> [Given data]
● ● ● ●

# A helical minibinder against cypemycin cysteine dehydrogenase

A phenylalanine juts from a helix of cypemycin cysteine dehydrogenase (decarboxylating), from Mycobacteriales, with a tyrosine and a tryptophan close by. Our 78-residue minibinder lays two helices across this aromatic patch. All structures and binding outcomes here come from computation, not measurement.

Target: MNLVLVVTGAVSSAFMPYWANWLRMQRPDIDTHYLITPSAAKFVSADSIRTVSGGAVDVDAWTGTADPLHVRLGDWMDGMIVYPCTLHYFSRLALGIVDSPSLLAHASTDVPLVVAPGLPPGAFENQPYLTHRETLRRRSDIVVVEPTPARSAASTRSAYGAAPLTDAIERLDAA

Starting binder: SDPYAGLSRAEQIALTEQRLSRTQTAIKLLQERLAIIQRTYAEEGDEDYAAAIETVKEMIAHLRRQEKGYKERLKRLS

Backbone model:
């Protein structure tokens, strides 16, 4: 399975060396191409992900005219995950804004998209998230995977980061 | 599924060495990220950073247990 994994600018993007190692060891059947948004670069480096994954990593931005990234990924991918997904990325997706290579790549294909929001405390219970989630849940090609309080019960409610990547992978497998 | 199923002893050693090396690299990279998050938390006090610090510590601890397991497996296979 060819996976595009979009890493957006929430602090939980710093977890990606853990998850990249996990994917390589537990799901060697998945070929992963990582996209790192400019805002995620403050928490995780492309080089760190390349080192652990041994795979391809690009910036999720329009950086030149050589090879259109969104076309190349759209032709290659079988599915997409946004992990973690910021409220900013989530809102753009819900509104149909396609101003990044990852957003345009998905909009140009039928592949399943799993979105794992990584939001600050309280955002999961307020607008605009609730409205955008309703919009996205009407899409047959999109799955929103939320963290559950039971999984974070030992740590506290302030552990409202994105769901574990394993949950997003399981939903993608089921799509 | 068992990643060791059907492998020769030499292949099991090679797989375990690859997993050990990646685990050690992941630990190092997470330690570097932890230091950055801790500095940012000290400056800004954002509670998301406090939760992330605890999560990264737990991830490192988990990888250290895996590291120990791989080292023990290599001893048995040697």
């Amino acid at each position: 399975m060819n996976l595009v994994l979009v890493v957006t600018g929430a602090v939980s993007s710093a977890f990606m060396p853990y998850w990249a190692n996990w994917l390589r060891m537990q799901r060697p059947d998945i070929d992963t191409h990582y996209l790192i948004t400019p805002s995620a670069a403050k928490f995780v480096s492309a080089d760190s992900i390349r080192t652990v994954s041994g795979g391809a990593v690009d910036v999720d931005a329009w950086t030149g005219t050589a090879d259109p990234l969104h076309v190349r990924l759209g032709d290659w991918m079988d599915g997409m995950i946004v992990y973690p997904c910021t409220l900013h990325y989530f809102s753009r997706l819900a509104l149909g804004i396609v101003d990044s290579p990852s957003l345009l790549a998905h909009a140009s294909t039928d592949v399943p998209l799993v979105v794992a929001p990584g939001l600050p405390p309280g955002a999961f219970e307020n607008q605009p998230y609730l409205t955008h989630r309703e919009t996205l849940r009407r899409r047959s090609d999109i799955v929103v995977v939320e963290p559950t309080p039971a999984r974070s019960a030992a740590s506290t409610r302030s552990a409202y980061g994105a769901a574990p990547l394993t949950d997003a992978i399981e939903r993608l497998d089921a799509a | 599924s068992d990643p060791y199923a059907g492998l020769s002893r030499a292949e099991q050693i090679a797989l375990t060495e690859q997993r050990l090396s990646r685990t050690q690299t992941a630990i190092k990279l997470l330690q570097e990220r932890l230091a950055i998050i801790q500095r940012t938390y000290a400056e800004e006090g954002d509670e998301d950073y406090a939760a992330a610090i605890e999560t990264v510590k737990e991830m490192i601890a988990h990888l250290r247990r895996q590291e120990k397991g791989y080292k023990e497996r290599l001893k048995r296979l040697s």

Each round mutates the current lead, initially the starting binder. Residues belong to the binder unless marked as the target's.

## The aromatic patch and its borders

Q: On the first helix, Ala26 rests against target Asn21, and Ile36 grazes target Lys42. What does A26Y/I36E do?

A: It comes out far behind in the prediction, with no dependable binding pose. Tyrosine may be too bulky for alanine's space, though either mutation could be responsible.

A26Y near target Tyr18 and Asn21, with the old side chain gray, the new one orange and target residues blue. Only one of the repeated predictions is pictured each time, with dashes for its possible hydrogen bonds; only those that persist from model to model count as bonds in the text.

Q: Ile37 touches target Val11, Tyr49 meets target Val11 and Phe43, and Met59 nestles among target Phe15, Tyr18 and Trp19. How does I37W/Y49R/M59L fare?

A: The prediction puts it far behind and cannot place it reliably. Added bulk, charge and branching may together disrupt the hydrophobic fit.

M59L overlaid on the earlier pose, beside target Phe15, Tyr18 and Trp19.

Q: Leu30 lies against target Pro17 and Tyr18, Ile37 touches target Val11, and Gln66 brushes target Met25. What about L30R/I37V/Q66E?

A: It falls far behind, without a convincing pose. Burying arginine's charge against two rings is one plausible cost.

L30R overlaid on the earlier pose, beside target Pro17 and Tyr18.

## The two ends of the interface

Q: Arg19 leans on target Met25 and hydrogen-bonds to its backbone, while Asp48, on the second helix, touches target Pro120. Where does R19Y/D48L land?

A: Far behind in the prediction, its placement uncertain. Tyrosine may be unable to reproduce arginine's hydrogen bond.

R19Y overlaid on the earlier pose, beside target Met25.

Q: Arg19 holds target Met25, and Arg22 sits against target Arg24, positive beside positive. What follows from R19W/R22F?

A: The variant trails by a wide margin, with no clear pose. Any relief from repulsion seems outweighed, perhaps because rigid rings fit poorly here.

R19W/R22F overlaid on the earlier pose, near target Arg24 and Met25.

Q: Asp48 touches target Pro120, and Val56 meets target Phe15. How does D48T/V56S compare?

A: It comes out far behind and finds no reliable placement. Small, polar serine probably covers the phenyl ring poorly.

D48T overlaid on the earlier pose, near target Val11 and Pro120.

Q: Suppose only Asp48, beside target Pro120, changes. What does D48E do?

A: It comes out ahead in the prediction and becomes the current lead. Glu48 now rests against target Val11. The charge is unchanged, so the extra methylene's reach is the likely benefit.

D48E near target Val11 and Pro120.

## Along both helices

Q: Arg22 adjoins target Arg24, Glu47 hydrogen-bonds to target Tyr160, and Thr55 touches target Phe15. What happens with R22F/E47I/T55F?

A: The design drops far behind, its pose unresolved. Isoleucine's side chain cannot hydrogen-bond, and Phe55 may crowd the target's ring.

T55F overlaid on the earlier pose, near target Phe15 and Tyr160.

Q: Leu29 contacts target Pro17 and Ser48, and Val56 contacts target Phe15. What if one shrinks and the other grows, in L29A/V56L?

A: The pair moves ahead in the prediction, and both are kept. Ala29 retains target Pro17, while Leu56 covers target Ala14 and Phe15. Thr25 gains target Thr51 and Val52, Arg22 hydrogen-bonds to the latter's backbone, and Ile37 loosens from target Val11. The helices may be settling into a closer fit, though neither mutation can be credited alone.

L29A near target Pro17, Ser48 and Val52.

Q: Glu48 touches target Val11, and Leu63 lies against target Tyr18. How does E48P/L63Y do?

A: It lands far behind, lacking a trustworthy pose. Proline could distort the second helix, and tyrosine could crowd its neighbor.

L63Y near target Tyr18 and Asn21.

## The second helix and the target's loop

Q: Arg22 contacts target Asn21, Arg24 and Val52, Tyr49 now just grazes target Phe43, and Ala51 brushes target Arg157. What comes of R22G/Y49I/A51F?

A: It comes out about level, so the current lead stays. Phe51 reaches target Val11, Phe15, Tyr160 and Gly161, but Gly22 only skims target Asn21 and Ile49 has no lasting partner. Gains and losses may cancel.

● ● ● ●

> [What is required] Collect each line of the entries that has the word "mutation", copying it in full.

> [Response]
A: It comes out far behind in the prediction, with no dependable binding pose. Tyrosine may be too bulky for alanine's space, though either mutation could be responsible.
A: The pair moves ahead in the prediction, and both are kept. Ala29 retains target Pro17, while Leu56 covers target Ala14 and Phe15. Thr25 gains target Thr51 and Val52, Arg22 hydrogen-bonds to the latter's backbone, and Ile37 loosens from target Val11. The helices may be settling into a closer fit, though neither mutation can be credited alone.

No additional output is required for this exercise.